Who is welcome amongst the people of God? This is not just a theological question, but an eminently practical one. Who is welcome to attend and join with our church? On the one hand, we would not want anyone to feel unwelcome. But on the other, what happens when those of other faiths and none turn up? Does involvement make any demands, either in terms of belief or behaviour? What is the relationship between belonging and believing?
This is a question that the people of God have been wrestling with since they began to settle as a nation in the land that God had promised. In Joshua 2, the advance party of spies encounter Rahab the prostitute, who on every count would surely be excluded from the promises and privileges of the people of God. Yet we f ind her treated in the New Testament as a model of faith (Hebrews 11:31) and someone who, like Abraham, is considered righteous because of her actions demonstrating her trust in God (James 2:25). She is even part of the genealogy at the beginning of Matthew’s gospel (Matt 1:5).
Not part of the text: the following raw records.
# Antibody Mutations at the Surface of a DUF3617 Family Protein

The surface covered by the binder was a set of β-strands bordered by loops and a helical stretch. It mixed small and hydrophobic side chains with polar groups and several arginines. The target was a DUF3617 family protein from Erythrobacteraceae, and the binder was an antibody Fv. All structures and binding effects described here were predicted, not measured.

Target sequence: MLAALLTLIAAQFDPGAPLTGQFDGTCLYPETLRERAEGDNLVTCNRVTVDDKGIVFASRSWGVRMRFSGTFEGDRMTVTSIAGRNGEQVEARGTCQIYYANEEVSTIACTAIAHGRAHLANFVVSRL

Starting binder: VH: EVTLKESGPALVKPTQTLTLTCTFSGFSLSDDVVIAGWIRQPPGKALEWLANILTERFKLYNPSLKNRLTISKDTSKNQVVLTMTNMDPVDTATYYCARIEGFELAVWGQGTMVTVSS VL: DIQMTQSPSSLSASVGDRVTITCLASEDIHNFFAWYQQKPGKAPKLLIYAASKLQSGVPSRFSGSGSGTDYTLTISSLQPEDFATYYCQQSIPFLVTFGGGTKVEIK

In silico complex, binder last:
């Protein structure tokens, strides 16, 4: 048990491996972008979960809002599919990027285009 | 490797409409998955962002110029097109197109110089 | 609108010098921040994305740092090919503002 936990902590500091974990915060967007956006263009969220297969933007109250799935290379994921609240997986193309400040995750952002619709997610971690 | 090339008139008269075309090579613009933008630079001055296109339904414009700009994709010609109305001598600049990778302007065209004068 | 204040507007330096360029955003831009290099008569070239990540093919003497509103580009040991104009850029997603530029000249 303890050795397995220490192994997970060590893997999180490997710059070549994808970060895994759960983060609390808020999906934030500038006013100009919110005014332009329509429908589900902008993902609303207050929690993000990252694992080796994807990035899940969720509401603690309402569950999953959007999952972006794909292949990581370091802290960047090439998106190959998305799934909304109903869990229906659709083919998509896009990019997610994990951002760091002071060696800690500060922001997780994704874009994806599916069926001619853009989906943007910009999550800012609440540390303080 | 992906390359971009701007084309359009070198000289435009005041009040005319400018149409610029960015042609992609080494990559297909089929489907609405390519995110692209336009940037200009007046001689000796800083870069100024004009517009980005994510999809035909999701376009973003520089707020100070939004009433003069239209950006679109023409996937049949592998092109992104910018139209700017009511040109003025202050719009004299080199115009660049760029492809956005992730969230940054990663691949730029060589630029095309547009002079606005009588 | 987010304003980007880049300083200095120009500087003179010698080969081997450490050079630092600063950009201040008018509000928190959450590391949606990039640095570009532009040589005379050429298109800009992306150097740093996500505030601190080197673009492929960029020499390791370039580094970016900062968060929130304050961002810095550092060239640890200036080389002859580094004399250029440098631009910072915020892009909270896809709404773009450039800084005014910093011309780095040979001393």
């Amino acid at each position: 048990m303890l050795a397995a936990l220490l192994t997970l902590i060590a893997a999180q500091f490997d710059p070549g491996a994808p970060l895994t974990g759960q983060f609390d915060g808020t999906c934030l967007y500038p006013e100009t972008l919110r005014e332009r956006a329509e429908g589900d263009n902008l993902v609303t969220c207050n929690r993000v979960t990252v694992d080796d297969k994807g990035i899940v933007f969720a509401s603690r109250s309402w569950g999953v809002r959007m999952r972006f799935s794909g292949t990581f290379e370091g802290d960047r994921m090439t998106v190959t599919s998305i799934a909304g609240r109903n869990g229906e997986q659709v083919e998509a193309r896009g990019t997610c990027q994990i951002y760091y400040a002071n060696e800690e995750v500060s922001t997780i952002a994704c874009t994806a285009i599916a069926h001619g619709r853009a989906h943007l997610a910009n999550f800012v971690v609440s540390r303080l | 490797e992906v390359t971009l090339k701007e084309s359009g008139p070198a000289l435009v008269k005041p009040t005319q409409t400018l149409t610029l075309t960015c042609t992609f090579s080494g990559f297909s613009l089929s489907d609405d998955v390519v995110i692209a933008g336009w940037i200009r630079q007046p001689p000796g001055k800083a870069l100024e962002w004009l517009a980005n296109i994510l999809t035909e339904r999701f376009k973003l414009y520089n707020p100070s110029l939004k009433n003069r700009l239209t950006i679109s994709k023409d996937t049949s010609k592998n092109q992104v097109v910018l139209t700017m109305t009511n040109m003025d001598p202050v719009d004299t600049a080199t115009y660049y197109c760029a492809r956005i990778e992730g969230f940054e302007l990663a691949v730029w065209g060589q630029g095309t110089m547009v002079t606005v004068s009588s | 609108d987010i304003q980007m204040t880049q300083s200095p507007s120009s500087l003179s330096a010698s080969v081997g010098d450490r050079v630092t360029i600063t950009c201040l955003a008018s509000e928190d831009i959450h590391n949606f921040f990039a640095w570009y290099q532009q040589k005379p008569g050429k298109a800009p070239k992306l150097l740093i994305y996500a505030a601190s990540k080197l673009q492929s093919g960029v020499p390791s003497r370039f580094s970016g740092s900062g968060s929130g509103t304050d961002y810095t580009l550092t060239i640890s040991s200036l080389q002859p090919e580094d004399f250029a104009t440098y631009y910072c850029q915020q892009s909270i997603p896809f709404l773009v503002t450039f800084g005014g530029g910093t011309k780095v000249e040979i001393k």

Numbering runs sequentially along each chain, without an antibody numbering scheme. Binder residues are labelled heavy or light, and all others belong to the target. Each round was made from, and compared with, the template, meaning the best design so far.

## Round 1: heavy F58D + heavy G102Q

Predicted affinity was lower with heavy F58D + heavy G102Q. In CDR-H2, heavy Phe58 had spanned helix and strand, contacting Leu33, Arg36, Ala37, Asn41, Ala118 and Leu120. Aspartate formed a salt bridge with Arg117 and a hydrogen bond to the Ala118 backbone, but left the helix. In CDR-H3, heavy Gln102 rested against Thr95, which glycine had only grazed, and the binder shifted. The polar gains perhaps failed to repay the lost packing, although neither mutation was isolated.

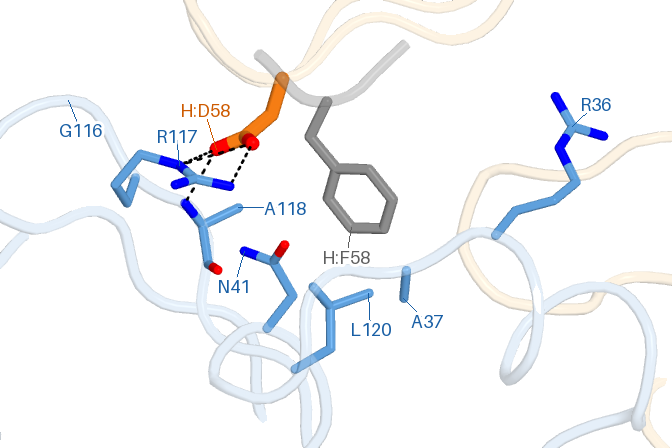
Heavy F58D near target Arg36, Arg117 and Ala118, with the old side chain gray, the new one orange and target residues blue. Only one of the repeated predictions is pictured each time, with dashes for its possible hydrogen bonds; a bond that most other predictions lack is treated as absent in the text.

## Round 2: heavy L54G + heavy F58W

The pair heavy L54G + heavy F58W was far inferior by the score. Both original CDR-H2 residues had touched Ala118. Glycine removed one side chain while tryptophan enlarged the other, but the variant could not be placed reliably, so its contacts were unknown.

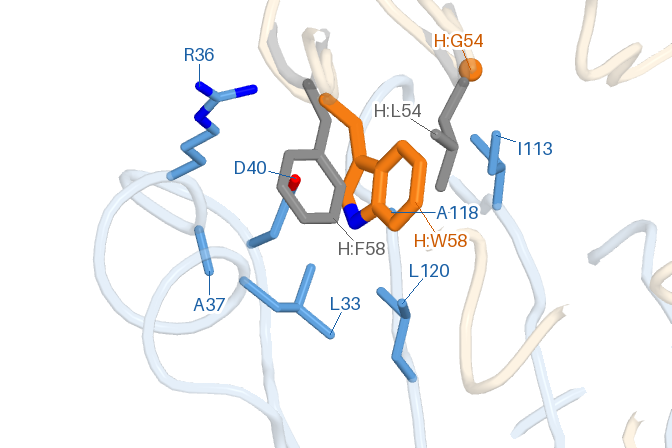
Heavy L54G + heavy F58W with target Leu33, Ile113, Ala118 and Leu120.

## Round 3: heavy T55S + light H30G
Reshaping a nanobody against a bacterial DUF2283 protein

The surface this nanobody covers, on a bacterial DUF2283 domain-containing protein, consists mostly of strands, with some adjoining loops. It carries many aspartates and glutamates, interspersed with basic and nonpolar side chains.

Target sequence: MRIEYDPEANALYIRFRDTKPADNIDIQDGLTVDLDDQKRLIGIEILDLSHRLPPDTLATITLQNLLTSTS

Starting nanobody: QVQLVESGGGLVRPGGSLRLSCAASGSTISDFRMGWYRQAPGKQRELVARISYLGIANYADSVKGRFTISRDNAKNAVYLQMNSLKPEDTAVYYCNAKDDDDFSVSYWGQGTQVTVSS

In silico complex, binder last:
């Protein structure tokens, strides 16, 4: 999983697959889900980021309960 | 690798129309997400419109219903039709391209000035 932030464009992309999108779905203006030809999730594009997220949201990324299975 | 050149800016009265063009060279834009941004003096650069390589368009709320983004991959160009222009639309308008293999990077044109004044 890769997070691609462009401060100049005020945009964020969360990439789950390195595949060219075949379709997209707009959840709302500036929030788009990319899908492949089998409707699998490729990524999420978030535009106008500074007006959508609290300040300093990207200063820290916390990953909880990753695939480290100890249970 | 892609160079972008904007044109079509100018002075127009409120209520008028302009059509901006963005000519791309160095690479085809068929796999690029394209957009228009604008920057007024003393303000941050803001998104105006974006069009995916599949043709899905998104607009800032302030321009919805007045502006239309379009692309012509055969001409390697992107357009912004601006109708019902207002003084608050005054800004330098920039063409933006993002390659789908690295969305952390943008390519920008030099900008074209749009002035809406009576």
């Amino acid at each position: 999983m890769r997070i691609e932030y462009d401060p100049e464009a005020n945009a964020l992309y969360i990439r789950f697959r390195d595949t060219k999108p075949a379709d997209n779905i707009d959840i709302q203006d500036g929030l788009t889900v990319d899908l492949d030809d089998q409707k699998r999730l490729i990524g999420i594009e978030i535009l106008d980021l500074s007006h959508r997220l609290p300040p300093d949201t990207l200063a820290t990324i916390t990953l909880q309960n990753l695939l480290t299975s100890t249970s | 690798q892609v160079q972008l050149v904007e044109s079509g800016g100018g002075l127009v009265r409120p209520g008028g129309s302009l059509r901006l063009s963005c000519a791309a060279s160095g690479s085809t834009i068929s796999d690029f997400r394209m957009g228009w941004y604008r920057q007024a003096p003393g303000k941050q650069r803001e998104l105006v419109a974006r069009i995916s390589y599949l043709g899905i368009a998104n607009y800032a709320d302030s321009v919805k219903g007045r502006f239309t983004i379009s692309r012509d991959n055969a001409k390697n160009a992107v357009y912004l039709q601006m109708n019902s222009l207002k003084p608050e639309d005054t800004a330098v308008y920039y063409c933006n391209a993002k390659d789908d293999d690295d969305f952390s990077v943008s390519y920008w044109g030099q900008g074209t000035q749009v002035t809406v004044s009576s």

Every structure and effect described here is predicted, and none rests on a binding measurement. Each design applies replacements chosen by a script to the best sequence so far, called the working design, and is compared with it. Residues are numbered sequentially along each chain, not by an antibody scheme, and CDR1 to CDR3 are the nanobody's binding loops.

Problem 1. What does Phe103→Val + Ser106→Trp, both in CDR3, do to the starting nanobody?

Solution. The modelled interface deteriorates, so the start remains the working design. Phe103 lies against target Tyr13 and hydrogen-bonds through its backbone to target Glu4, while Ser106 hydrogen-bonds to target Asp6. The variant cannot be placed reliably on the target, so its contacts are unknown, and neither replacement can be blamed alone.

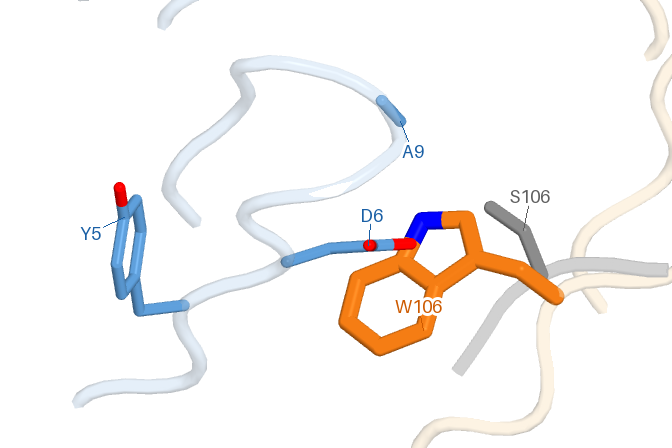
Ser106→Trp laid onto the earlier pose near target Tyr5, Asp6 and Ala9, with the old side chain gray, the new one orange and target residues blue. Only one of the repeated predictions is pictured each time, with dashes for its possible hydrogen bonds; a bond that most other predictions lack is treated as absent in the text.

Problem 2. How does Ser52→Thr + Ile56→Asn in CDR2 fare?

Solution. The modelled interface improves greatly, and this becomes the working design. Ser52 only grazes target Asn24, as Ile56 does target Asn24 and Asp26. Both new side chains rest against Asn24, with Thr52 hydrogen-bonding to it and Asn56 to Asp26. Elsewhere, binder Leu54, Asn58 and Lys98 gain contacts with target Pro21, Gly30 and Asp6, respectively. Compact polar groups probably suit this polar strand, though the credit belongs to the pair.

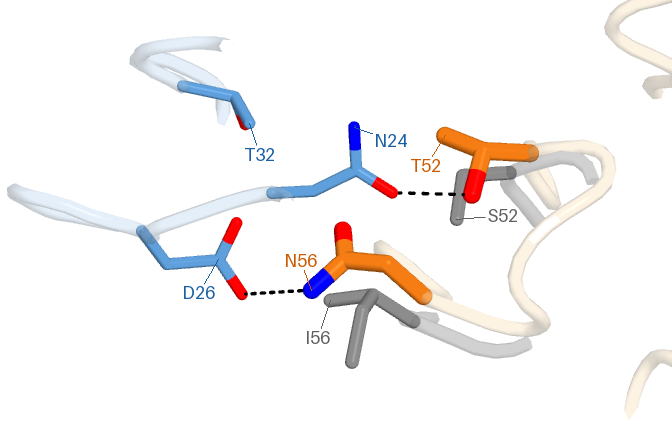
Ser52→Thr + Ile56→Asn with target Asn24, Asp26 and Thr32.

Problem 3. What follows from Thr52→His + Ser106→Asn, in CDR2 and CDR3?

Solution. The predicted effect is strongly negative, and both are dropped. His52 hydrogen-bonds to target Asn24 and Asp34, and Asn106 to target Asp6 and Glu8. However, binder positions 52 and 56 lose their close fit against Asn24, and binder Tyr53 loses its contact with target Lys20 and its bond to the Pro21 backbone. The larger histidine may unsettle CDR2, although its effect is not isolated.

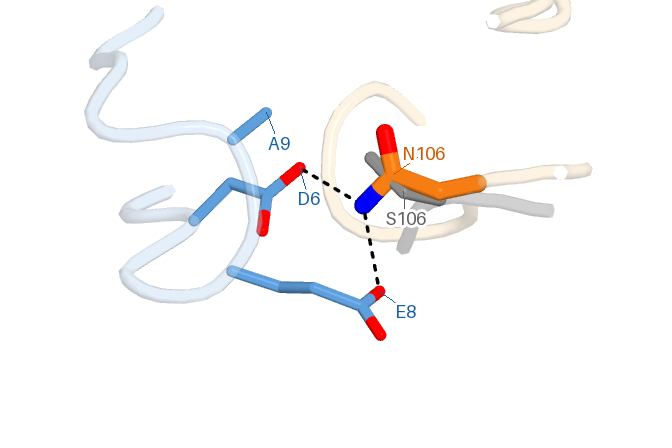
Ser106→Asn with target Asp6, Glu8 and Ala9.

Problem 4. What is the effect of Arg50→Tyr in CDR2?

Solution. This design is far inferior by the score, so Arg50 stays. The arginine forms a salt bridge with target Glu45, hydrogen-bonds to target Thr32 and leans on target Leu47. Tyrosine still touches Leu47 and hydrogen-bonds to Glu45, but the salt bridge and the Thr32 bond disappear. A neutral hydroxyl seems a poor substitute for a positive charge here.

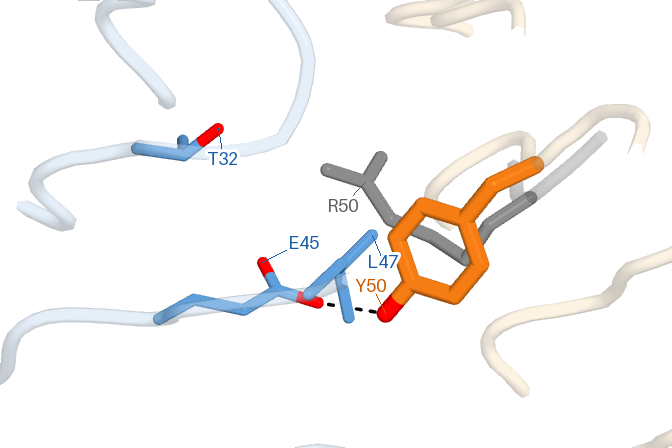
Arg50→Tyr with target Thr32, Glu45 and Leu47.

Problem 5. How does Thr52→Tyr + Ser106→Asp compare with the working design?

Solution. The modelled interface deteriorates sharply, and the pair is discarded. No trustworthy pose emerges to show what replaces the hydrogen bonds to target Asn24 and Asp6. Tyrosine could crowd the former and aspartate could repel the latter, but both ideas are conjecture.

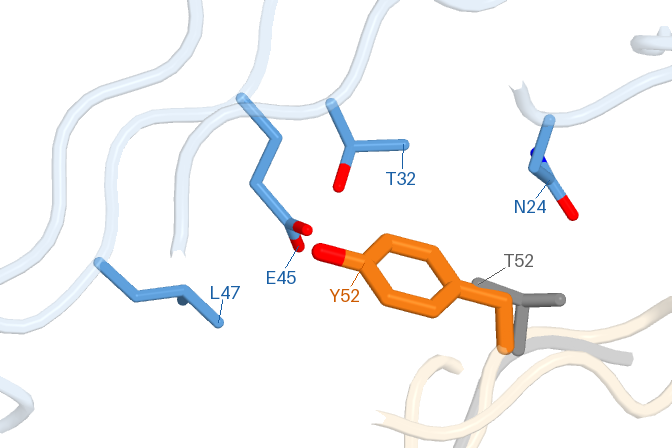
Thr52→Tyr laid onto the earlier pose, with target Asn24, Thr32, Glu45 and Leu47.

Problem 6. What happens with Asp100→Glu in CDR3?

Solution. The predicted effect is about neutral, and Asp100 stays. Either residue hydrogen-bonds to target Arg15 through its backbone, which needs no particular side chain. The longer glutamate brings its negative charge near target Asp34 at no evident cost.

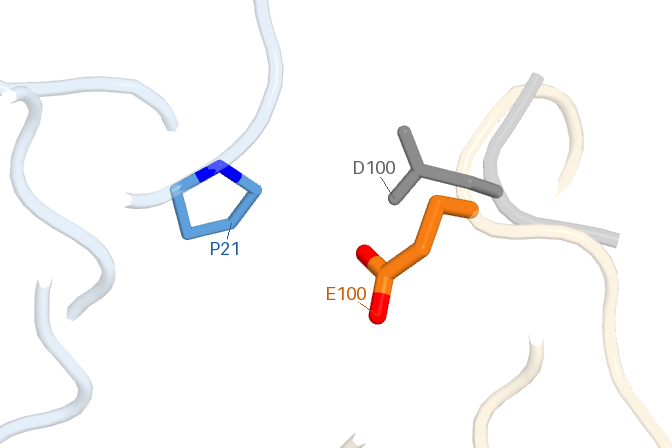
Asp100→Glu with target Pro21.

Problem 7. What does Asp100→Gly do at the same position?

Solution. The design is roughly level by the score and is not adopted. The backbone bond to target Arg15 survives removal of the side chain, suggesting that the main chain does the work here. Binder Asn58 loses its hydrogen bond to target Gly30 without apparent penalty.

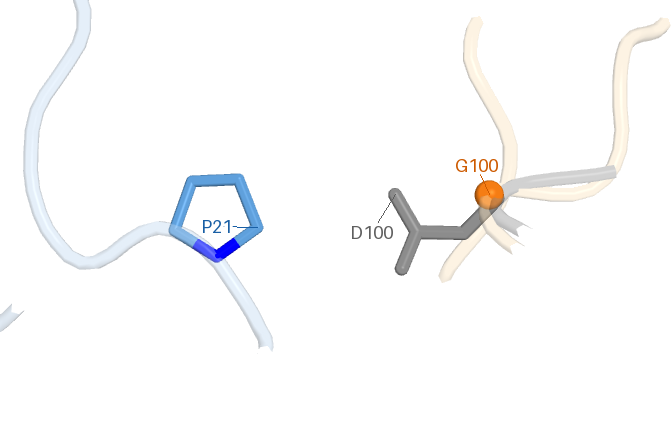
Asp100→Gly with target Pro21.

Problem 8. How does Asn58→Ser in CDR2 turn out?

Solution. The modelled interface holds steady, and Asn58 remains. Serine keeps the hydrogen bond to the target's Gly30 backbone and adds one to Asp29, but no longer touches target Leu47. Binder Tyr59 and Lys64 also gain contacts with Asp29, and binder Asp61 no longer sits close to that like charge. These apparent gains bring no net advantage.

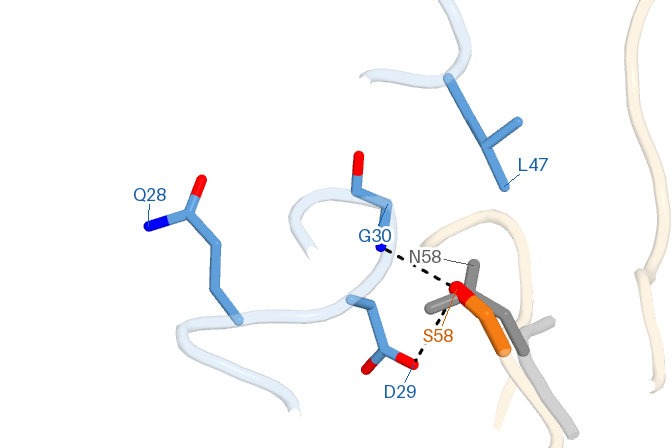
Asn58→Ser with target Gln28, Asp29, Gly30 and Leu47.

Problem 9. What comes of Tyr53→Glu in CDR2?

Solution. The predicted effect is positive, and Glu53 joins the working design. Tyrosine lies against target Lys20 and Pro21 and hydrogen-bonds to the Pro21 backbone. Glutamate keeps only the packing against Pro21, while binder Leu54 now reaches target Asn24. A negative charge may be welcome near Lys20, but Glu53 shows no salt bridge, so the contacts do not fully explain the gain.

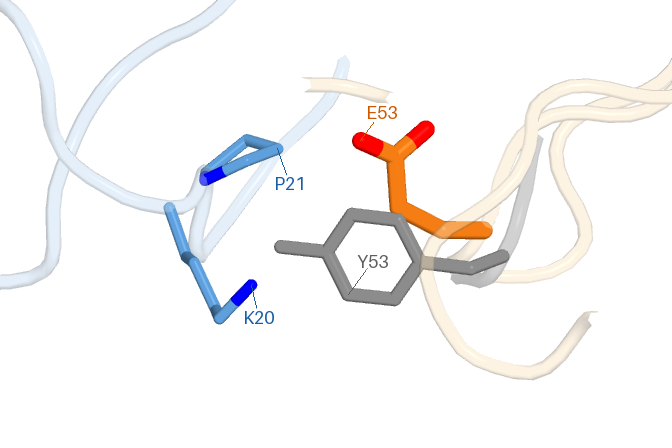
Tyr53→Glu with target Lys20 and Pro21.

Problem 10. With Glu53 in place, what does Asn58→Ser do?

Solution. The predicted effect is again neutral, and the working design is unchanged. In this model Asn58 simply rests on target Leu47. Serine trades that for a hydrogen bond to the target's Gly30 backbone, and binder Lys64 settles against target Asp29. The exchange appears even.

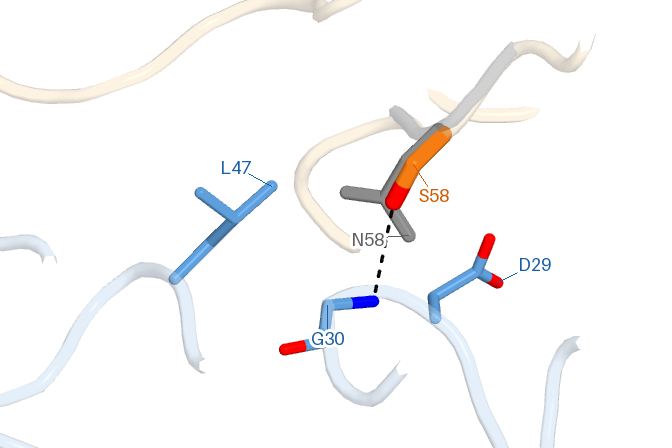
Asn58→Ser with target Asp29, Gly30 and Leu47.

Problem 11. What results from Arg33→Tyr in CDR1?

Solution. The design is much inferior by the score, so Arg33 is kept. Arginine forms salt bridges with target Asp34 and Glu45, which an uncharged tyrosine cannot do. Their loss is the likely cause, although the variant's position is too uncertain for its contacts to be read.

When God’s people are settled in the land, clear boundaries are put in place – not just in geo-political terms, defining the physical borders of the land, but in terms of belief and behaviour. Repeatedly we are told that the people of Israel are not to be like the nations that surround them, or the nations that dwelt in the land before them; their distinctiveness is part of their identity as the people of God (Deuteronomy 9:4, 18:9). Dwelling in the land brings both blessings and obligations, and you cannot have the one without the other.